We arrived just after half-time and the beauty of its design, means you can see partially inside the ground and the big screens. A number of locals were watching from a bridge and we joined them just as Portugal scored their winning goal. Upon arriving back at the hotel, the next few hours were spent listening to the number of car horns going off celebrating their UEFA Nations League victory – life is good if you’re a Portugal fan recently.


Day 3/4 – Faro (via Lisbon)

The next morning we caught the train down to Faro via Lisbon. A number of fans were on the train to Lisbon, I assume to catch cheaper flights back to England (I’d considered this option but was still highly expensive when I checked). The first train to Lisbon was late by about 20 minutes or so which meant we were going to miss the connection to Faro. When the conductor told us they would hold the next train for us I thought he was joking, so I was surprised upon reaching the station in Lisbon to find the train still there on the next platform.
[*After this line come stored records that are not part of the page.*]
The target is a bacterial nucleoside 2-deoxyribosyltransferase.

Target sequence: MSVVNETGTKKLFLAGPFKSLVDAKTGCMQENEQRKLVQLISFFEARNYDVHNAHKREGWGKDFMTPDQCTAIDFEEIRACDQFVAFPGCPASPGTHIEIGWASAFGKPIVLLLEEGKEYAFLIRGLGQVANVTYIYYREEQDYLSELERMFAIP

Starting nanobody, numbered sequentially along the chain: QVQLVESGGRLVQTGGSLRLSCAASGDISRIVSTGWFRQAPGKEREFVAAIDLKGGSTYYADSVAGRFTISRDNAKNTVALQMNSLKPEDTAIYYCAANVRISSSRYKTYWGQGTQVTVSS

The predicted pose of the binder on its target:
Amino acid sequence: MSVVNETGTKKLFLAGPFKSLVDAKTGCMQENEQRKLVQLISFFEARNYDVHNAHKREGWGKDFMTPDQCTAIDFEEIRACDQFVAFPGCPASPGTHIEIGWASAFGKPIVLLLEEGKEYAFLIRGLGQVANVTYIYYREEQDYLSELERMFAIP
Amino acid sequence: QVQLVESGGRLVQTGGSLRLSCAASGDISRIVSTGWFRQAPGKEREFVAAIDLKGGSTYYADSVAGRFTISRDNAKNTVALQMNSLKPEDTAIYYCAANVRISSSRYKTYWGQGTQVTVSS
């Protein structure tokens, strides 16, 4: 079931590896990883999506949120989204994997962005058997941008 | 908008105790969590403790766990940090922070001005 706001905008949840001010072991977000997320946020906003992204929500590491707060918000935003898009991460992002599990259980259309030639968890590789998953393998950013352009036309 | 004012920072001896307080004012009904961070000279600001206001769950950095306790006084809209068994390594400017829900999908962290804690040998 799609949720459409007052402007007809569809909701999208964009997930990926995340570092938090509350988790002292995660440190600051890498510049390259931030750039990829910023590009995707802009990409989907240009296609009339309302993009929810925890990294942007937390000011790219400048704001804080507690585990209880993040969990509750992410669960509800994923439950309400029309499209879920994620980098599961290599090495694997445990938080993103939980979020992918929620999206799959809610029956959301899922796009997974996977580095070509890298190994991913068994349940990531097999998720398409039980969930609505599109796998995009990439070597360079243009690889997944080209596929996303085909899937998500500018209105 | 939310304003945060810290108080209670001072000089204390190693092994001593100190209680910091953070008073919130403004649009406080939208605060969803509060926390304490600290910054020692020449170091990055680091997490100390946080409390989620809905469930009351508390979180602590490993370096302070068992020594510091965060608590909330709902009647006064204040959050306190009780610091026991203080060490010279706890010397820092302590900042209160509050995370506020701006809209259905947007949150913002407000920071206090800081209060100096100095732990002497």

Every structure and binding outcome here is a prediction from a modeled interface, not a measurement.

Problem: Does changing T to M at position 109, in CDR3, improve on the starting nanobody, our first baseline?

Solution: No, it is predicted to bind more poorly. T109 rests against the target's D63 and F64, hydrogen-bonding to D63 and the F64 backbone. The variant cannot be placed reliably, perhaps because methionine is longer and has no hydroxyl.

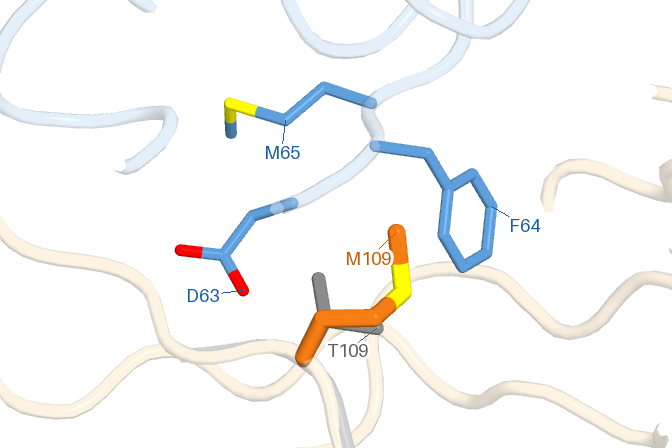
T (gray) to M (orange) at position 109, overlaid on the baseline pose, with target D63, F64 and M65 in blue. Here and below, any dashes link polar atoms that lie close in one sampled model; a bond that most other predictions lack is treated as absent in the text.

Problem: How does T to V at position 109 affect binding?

From Faro station, we walked to our hotel via the mall at Forum Algarve to utilise the food court. We subsequently had a very pleasant evening and day by the pool at the Hotel Ibis in Faro before flying out that evening.


Reflection

I was a little sceptical of this trip, England fans do have quite the reputation when travelling abroad. I’d convinced my pregnant wife this was our summer holiday, and seeing some of the scenes reported in the media on the Wednesday night in Porto I was a little wary. However apart from the odd idiot, most fans were there just to enjoy the football and the sun.

I’d been to Portugal before and it’s a great place to visit. Sunny and warm, friendly locals, easy to travel around (both by train and plane),  cheap beer and generally inexpensive all round.

The UEFA Nations League I also believe it be an interesting new competition. Adding a sense of competitiveness and replacing dull friendlies, watching the group matches previously on TV and subsequently being at the Finals – you can see this is a competition countries care about and it has a great long term potential.